**Exercise**
From the material below, pull each line containing the string "proline".

--- Extracted information Enclosed Below ---

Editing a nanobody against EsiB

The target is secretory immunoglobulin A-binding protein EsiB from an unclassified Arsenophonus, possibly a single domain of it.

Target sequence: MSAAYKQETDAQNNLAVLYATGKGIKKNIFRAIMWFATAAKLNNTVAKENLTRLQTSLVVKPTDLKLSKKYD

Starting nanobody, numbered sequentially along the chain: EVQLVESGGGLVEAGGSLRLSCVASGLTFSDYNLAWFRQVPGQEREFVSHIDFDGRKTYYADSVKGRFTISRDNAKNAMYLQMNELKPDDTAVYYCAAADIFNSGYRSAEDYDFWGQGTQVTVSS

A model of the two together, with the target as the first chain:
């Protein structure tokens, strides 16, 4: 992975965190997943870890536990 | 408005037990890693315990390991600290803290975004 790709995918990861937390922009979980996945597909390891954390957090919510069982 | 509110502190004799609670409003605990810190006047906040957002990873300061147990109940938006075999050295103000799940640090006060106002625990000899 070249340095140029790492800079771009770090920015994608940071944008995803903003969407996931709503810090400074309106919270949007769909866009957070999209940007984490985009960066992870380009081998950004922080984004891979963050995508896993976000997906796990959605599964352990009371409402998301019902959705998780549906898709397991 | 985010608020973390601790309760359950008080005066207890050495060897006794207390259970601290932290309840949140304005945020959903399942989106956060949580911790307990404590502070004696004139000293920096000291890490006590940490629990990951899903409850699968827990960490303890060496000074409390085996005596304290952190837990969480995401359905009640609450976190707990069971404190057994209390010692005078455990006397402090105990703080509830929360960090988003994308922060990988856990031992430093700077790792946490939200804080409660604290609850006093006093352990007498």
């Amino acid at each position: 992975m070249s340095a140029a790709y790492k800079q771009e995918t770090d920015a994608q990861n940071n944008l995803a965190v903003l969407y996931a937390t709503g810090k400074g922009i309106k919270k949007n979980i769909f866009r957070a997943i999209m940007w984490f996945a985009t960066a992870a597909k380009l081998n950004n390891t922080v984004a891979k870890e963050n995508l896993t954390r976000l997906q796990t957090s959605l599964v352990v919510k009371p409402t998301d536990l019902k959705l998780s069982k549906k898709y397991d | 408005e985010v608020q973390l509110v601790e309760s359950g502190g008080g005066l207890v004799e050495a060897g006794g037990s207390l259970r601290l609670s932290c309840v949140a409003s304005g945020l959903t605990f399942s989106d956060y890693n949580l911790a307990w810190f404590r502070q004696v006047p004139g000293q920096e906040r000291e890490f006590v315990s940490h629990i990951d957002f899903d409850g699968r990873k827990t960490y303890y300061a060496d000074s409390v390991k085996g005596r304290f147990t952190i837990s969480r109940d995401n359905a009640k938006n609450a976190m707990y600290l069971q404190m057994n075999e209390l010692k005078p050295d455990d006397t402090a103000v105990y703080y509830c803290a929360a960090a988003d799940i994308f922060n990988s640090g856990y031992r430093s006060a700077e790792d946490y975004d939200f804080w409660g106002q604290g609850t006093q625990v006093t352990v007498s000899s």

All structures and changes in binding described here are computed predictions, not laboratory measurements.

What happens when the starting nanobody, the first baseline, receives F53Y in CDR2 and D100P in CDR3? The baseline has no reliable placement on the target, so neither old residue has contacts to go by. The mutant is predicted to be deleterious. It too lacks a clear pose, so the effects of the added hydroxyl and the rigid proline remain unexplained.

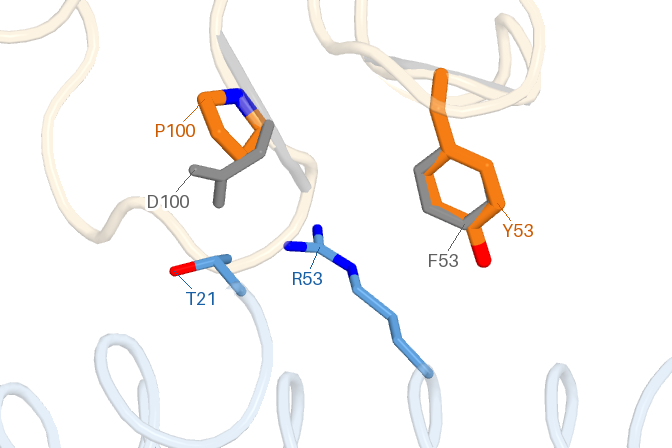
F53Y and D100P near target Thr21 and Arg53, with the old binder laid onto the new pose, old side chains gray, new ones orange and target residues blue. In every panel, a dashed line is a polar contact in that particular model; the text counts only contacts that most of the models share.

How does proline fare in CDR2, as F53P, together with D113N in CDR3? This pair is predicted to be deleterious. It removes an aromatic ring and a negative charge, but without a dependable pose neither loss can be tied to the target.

--- End of Enclosed Extracted information ---

**Exercise solution**
What happens when the starting nanobody, the first baseline, receives F53Y in CDR2 and D100P in CDR3? The baseline has no reliable placement on the target, so neither old residue has contacts to go by. The mutant is predicted to be deleterious. It too lacks a clear pose, so the effects of the added hydroxyl and the rigid proline remain unexplained.
How does proline fare in CDR2, as F53P, together with D113N in CDR3? This pair is predicted to be deleterious. It removes an aromatic ring and a negative charge, but without a dependable pose neither loss can be tied to the target.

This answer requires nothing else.